## WHAT YOU NEED TO DO
The listing below holds a line with "L:N31I with target residues H79 to N83." and a line with "Leucine, nonpolar but". Reproduce those two lines exactly, plus everything between them.

BEGIN

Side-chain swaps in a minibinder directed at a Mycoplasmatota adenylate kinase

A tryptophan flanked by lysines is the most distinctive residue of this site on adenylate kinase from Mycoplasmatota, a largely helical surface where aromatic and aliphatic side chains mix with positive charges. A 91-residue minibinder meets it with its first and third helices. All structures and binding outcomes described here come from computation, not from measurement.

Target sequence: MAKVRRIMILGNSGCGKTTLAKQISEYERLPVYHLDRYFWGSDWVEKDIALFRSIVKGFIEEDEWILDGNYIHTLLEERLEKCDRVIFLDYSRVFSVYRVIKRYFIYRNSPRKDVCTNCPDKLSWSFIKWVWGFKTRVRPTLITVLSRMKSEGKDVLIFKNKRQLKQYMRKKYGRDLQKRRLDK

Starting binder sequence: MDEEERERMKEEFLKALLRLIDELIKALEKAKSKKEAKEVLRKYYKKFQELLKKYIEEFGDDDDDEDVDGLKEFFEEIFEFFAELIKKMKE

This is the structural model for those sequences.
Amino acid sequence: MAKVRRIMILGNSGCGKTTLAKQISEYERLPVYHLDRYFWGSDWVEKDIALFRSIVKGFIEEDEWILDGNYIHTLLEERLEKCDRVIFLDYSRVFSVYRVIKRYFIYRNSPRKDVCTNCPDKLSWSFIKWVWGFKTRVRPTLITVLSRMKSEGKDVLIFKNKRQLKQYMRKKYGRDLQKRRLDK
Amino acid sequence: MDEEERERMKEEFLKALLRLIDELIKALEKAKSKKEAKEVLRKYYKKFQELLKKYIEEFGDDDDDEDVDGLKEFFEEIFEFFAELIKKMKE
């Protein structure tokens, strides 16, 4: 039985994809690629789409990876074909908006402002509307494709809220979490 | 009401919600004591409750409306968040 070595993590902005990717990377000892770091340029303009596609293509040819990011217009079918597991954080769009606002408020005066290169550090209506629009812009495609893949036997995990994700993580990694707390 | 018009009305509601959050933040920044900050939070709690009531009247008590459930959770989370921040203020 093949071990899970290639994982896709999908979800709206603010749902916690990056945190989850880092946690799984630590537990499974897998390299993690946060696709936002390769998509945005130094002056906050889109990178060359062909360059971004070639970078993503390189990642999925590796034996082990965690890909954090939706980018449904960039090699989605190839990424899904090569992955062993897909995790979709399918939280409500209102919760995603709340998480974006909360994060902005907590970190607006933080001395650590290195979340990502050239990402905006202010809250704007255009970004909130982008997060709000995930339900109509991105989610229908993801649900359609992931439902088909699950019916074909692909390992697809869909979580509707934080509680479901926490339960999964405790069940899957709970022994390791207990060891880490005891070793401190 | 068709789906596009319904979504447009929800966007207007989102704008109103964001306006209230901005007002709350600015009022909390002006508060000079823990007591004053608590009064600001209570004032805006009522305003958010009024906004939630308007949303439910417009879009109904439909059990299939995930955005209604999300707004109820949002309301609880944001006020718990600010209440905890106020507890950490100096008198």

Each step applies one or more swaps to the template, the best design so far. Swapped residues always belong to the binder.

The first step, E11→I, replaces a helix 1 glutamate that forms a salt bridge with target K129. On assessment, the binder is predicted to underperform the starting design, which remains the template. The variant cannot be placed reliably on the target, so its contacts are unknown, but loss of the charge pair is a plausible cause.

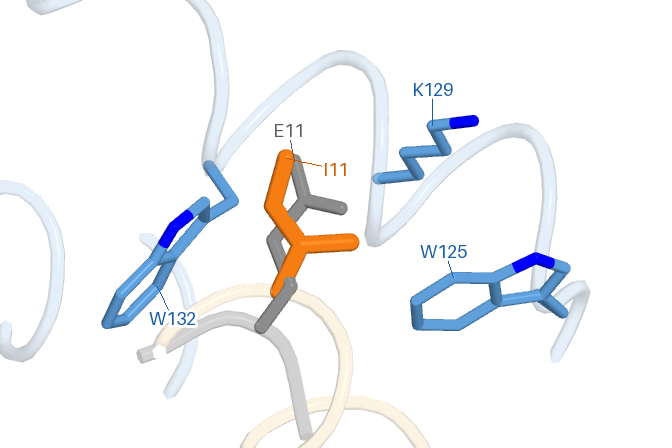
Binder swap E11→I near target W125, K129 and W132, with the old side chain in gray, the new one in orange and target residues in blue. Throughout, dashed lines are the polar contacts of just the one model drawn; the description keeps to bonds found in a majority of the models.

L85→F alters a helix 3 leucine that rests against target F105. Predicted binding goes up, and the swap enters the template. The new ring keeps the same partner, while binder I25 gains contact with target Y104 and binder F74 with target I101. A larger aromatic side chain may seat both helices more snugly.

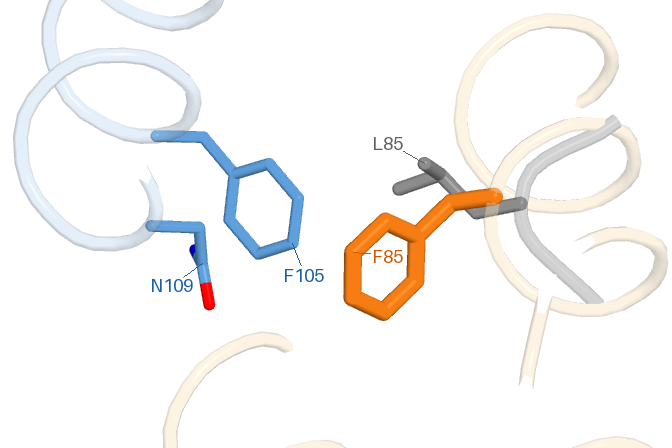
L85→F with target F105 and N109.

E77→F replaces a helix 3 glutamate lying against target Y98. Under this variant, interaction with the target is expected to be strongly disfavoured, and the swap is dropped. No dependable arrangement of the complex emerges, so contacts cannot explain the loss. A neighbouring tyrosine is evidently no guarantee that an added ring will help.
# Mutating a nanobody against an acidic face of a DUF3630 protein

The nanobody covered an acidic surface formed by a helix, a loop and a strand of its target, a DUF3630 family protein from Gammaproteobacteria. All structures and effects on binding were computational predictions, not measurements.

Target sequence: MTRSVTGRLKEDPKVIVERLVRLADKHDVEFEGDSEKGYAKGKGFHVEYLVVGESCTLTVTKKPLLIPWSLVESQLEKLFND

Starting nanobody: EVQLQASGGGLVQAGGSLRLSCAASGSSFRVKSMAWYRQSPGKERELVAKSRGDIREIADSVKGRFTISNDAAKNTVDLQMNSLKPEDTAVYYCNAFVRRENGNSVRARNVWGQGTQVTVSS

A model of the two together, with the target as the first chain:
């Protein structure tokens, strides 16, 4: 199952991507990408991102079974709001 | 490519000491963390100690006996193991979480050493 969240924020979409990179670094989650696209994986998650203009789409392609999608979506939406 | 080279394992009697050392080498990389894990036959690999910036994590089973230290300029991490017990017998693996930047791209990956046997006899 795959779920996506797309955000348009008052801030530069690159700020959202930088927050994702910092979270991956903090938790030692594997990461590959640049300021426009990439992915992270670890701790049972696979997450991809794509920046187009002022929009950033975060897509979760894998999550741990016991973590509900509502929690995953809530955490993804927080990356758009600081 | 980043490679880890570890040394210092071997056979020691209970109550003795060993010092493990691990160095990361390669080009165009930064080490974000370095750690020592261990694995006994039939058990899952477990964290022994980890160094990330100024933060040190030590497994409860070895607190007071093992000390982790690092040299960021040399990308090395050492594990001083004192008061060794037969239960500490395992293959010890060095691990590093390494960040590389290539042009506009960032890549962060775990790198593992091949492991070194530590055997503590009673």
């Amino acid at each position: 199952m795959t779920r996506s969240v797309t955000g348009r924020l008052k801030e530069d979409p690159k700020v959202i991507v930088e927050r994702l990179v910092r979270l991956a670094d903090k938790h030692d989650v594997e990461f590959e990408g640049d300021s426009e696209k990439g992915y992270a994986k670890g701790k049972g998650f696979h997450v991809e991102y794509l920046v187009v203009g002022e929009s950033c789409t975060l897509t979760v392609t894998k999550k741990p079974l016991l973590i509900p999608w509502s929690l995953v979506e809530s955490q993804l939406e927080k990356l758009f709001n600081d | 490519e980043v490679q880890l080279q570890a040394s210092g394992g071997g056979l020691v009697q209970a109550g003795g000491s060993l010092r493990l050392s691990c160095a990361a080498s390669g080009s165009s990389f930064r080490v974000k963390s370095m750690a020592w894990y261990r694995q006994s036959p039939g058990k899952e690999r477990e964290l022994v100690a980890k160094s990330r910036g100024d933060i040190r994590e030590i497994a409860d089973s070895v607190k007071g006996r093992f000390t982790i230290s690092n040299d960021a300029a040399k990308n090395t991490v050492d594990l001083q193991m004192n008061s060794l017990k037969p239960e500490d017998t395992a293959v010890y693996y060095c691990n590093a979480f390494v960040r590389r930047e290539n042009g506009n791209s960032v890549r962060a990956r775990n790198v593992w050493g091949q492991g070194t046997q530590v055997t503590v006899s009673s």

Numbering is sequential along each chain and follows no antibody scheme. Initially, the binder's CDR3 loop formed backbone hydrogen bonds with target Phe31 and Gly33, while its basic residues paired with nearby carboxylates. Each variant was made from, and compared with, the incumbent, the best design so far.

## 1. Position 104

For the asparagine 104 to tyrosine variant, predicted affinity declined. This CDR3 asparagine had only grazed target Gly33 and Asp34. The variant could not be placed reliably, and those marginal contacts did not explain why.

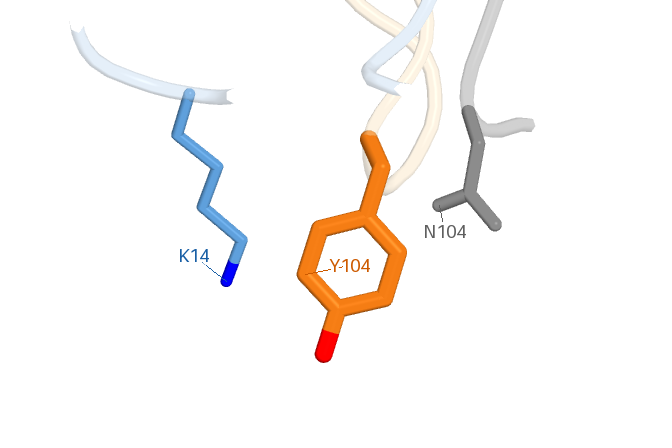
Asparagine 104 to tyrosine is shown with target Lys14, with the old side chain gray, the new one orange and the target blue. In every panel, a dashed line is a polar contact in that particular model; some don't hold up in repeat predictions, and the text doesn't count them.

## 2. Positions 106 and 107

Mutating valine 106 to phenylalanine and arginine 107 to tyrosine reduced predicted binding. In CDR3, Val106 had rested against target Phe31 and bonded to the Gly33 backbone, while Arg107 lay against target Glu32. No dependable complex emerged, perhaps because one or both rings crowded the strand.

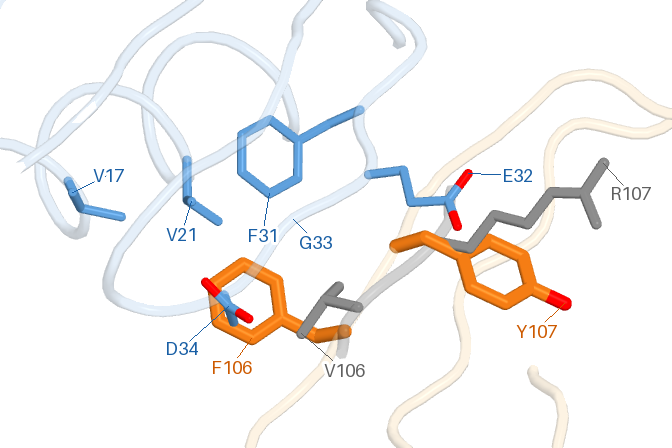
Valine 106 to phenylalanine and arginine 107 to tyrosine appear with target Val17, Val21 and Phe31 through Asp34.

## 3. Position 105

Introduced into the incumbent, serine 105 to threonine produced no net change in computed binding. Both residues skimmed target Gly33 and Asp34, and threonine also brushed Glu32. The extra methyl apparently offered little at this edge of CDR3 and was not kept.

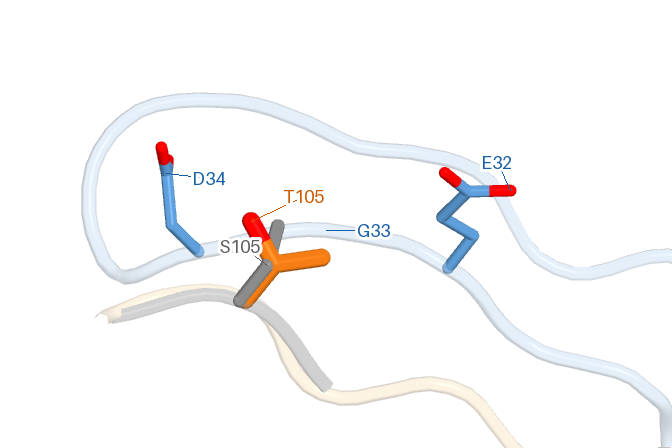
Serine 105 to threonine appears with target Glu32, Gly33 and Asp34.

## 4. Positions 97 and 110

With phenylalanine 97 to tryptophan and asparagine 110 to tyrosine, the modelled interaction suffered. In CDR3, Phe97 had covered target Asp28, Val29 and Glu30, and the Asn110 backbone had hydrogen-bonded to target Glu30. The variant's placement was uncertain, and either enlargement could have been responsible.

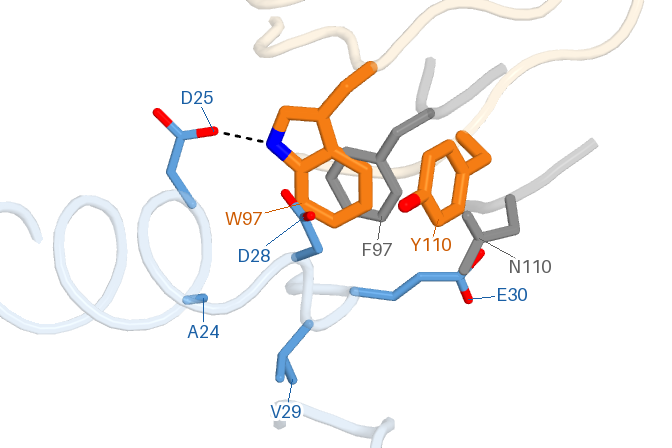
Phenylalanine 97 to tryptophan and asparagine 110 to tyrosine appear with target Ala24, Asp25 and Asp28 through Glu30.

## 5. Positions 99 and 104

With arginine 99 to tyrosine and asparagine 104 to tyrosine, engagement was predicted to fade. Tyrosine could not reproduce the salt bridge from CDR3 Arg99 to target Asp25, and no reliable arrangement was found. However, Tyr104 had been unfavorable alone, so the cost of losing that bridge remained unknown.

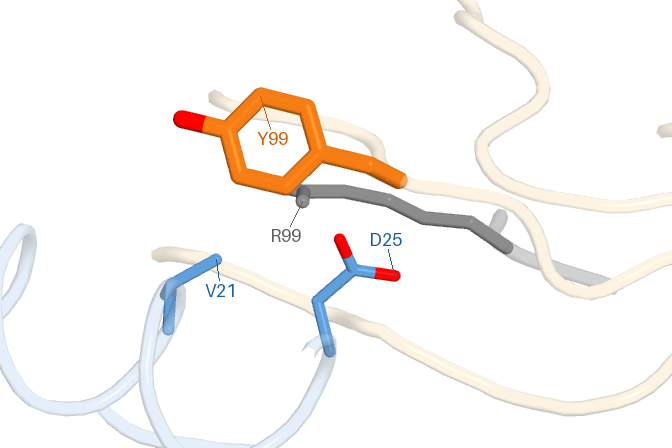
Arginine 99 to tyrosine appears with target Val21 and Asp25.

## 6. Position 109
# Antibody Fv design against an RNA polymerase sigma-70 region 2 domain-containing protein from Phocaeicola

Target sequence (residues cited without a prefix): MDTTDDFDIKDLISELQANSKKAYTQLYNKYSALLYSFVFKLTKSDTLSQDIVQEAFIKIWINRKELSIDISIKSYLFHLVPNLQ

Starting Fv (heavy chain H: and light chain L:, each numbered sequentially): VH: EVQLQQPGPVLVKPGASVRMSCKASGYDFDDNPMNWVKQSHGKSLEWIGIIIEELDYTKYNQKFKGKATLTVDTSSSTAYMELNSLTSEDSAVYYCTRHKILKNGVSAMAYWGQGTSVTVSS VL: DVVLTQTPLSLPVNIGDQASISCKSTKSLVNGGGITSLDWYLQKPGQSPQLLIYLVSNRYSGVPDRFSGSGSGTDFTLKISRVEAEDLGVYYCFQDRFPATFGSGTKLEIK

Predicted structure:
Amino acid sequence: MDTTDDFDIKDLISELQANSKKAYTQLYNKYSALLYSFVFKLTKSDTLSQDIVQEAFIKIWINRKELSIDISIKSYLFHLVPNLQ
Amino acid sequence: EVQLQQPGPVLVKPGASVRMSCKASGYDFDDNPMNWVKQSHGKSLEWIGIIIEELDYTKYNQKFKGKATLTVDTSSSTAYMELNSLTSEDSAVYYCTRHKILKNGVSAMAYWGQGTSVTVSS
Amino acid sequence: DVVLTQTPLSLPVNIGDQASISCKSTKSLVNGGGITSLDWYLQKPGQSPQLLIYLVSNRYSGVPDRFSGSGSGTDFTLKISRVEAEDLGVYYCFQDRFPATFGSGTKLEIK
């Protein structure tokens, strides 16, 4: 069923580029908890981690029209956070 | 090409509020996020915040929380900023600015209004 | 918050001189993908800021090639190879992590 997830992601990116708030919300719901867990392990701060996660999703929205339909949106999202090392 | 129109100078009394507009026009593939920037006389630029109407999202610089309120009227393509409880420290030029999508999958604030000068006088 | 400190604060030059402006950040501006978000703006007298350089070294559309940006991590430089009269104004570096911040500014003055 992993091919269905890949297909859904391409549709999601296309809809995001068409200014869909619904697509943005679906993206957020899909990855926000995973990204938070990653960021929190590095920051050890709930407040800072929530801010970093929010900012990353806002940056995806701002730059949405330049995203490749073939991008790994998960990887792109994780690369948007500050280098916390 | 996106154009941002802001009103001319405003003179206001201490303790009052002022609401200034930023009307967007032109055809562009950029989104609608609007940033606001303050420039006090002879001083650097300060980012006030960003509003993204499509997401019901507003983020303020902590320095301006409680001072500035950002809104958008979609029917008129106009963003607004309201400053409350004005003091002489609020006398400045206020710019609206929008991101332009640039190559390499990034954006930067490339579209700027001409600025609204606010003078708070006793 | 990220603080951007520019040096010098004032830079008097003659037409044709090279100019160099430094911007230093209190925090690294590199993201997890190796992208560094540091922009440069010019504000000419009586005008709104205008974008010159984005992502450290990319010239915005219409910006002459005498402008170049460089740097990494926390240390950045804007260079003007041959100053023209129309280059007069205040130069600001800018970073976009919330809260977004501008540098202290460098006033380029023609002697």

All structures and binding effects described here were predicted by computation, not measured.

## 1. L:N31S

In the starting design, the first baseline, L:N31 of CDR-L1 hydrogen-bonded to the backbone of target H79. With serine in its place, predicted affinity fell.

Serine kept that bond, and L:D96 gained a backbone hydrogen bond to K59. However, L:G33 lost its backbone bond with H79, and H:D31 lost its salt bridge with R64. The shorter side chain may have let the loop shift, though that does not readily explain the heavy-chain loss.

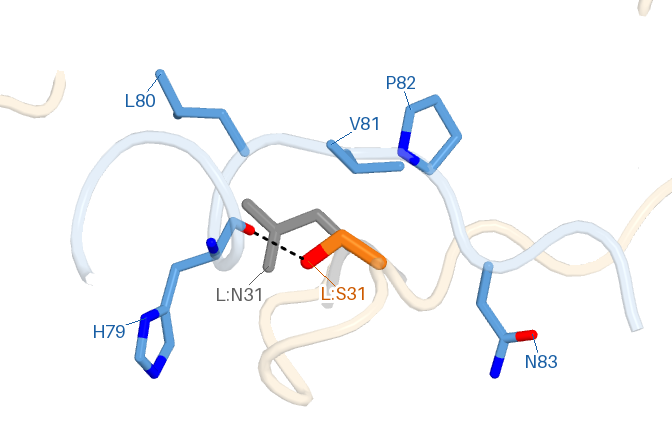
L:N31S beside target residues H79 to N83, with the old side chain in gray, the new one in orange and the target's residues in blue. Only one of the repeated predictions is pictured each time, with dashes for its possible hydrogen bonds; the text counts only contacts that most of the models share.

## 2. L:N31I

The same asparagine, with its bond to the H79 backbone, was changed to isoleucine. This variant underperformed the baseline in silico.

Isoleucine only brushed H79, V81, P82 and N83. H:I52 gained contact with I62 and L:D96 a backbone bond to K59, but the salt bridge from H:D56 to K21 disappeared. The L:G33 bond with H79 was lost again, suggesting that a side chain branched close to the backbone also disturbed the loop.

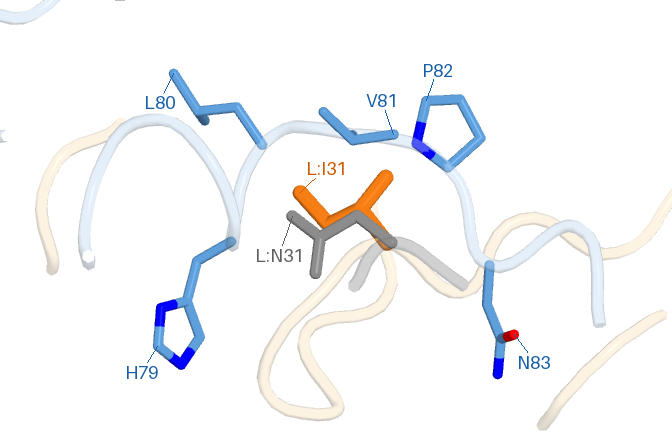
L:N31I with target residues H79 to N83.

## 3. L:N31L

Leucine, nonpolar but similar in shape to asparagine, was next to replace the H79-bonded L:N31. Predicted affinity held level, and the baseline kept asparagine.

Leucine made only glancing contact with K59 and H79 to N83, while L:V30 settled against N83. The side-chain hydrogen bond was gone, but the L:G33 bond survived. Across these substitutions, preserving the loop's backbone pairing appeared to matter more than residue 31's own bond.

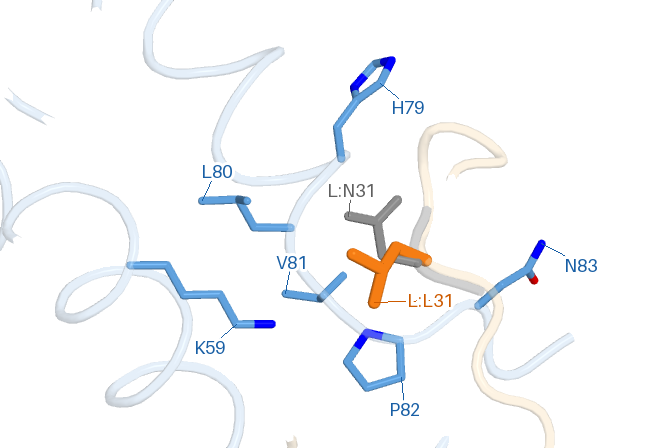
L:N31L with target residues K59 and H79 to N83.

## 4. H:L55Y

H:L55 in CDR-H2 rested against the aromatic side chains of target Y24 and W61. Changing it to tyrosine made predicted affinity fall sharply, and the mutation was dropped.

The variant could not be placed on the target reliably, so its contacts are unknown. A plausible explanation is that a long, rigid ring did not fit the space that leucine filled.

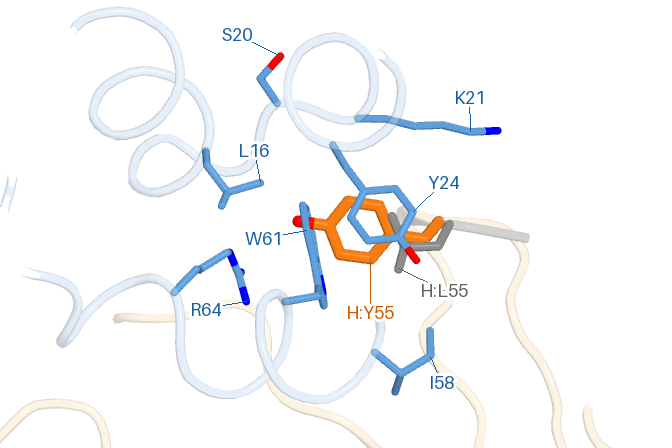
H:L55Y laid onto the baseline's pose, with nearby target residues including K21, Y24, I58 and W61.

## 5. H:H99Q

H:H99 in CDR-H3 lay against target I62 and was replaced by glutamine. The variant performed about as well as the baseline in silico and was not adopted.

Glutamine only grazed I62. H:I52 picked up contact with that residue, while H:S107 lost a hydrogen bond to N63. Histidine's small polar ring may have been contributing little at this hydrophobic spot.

END

## SOLUTION TO THE EXERCISE
L:N31I with target residues H79 to N83.

## 3. L:N31L

Leucine, nonpolar but similar in shape to asparagine, was next to replace the H79-bonded L:N31. Predicted affinity held level, and the baseline kept asparagine.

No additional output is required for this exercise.